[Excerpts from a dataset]
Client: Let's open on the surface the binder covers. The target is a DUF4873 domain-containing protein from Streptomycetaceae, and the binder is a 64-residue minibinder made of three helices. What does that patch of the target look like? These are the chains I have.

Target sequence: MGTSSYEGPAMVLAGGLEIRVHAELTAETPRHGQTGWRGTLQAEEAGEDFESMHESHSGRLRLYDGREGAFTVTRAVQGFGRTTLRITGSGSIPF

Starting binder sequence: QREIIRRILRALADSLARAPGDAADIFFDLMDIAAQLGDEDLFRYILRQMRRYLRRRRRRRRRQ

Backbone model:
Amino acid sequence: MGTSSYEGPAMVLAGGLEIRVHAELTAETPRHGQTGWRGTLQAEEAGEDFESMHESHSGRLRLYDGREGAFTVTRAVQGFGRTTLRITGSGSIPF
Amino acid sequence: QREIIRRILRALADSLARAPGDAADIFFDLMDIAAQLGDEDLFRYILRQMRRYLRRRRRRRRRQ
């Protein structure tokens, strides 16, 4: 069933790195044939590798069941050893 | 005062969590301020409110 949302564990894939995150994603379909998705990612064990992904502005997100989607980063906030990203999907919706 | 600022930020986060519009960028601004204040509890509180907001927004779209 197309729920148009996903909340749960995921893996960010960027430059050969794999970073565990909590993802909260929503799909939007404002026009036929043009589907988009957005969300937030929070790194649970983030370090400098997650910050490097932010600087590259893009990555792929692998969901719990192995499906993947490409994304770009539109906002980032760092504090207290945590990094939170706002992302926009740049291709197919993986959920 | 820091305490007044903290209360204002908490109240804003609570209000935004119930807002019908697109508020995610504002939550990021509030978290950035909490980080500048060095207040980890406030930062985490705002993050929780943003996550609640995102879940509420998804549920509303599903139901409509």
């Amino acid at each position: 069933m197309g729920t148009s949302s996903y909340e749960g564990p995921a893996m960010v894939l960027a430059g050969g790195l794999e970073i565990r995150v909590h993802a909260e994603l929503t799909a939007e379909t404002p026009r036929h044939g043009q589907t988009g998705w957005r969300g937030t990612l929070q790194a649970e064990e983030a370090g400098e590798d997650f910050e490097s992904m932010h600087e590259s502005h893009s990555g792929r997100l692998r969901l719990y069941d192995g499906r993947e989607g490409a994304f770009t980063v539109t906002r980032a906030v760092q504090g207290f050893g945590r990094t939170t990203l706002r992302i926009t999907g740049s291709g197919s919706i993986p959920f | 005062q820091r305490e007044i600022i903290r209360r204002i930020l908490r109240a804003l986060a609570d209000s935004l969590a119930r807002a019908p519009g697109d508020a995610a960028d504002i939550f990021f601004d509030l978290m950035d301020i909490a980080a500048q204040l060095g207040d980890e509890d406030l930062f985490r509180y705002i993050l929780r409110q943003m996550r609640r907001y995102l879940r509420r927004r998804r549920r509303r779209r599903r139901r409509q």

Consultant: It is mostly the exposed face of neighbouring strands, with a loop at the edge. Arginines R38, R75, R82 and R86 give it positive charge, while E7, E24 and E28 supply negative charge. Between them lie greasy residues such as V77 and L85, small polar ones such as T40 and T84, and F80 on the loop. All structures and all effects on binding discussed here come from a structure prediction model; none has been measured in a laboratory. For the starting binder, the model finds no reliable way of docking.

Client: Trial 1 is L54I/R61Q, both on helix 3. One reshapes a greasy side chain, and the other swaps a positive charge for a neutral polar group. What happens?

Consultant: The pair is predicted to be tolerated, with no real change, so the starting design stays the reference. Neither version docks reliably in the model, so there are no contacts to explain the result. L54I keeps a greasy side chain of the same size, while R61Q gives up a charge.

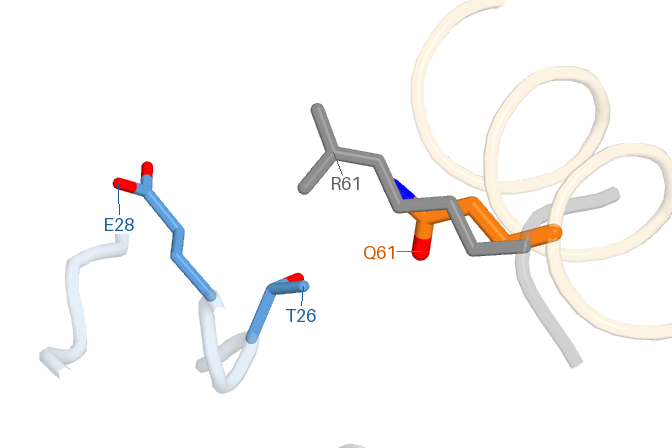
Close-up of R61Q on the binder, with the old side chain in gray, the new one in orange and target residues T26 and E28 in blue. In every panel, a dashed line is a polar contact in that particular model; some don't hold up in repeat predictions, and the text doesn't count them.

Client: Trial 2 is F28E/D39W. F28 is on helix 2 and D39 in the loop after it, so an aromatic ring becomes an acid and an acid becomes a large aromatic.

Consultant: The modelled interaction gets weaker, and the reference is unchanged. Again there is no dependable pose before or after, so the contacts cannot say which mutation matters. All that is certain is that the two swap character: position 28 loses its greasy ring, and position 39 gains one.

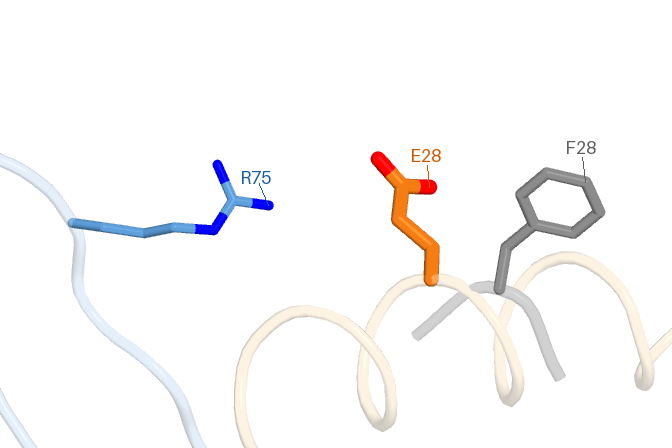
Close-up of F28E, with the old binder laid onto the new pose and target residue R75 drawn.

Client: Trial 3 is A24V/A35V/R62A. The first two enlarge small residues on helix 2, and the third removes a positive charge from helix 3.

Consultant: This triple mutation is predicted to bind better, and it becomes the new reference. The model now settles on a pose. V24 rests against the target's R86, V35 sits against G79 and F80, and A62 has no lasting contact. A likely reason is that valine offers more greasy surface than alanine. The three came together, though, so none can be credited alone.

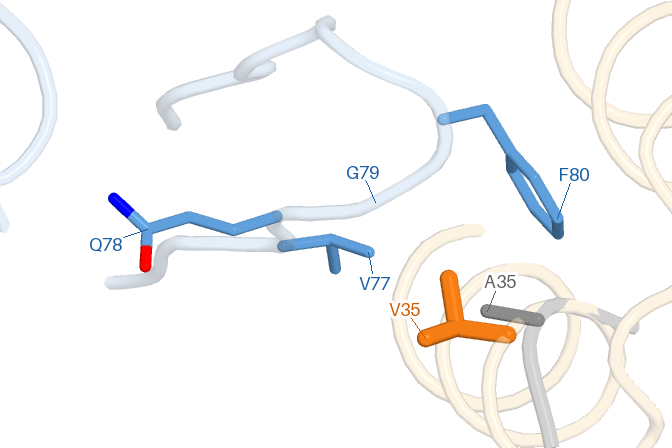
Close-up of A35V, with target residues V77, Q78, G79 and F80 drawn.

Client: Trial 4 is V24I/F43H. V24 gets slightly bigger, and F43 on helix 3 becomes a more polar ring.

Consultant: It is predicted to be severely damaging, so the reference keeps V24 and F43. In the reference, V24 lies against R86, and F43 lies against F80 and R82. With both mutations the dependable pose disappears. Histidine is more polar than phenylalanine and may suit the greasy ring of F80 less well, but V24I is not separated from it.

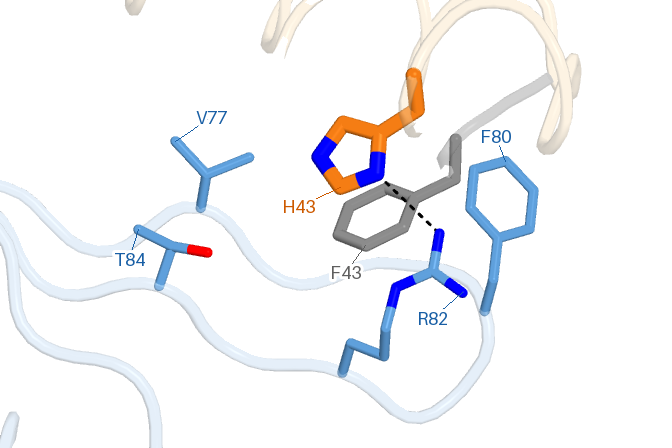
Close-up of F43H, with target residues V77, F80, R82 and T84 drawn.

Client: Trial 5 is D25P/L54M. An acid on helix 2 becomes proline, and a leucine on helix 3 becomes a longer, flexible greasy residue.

---

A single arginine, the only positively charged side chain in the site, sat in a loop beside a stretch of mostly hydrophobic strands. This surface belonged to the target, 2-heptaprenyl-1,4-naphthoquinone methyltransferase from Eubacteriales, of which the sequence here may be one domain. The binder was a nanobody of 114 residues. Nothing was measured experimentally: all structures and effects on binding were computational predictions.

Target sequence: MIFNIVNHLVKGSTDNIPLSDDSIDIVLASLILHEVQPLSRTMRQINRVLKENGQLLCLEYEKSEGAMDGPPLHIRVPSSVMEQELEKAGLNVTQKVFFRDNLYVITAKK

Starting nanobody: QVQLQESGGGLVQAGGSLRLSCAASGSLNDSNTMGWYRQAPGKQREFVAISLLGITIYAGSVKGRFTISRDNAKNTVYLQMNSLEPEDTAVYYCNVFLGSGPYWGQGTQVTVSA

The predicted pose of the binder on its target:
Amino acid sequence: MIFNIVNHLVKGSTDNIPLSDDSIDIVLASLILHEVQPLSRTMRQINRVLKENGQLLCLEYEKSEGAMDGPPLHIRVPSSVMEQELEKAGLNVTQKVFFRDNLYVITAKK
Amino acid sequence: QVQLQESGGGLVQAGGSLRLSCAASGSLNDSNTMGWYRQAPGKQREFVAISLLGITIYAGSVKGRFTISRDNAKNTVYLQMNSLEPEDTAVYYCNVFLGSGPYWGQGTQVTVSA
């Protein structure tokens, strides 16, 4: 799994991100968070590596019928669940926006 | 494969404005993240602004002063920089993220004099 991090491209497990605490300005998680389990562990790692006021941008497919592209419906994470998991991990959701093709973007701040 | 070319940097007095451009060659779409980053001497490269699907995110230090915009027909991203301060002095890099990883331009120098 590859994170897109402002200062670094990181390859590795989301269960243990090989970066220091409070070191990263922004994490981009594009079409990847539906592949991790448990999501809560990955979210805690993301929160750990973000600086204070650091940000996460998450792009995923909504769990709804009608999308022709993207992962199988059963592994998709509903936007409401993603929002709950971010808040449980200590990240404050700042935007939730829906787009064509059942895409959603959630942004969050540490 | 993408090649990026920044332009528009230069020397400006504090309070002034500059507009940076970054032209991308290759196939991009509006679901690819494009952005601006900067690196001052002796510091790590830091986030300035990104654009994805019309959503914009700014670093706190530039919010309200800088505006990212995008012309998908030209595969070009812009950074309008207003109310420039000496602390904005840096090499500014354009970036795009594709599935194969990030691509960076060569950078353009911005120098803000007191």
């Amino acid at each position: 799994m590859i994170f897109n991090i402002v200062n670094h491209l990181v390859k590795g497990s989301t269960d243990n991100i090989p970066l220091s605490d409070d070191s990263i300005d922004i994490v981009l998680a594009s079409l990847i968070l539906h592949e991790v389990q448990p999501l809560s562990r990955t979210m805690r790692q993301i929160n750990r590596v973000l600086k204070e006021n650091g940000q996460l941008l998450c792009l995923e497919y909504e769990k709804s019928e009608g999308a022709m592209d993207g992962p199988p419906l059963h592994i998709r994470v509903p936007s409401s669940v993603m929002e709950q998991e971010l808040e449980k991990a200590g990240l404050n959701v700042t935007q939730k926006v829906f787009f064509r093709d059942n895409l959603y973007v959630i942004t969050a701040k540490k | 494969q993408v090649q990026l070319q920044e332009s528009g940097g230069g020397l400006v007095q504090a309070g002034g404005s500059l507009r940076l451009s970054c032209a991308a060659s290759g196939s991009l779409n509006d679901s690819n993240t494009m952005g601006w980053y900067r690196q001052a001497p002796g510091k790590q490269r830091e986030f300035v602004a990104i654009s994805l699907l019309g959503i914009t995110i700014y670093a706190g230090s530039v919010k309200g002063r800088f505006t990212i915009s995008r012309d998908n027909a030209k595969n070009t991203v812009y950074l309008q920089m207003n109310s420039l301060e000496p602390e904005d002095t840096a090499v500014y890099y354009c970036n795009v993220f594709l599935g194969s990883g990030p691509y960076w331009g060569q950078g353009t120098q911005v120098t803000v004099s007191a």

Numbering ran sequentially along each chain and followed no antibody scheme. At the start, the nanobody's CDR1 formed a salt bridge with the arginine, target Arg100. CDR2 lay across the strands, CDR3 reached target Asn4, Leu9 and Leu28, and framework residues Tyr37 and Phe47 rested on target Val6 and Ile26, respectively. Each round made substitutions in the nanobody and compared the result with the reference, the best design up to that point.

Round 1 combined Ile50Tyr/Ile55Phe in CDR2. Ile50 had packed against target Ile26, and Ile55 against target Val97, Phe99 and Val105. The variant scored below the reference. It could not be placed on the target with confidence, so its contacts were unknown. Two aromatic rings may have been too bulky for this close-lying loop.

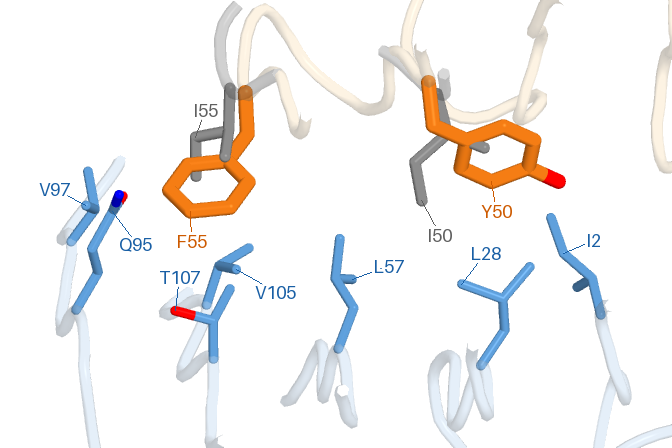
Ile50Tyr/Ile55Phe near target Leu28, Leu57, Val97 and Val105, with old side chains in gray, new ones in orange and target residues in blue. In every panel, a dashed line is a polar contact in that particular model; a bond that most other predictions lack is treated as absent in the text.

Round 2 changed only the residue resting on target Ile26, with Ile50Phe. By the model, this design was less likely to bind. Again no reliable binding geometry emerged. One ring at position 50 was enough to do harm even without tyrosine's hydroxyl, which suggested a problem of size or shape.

## Problem requirements
Check each line of the data above, and please copy the ones in which the string "three" occurs.

## Reply to the exercise
Client: Let's open on the surface the binder covers. The target is a DUF4873 domain-containing protein from Streptomycetaceae, and the binder is a 64-residue minibinder made of three helices. What does that patch of the target look like? These are the chains I have.
Consultant: This triple mutation is predicted to bind better, and it becomes the new reference. The model now settles on a pose. V24 rests against the target's R86, V35 sits against G79 and F80, and A62 has no lasting contact. A likely reason is that valine offers more greasy surface than alanine. The three came together, though, so none can be credited alone.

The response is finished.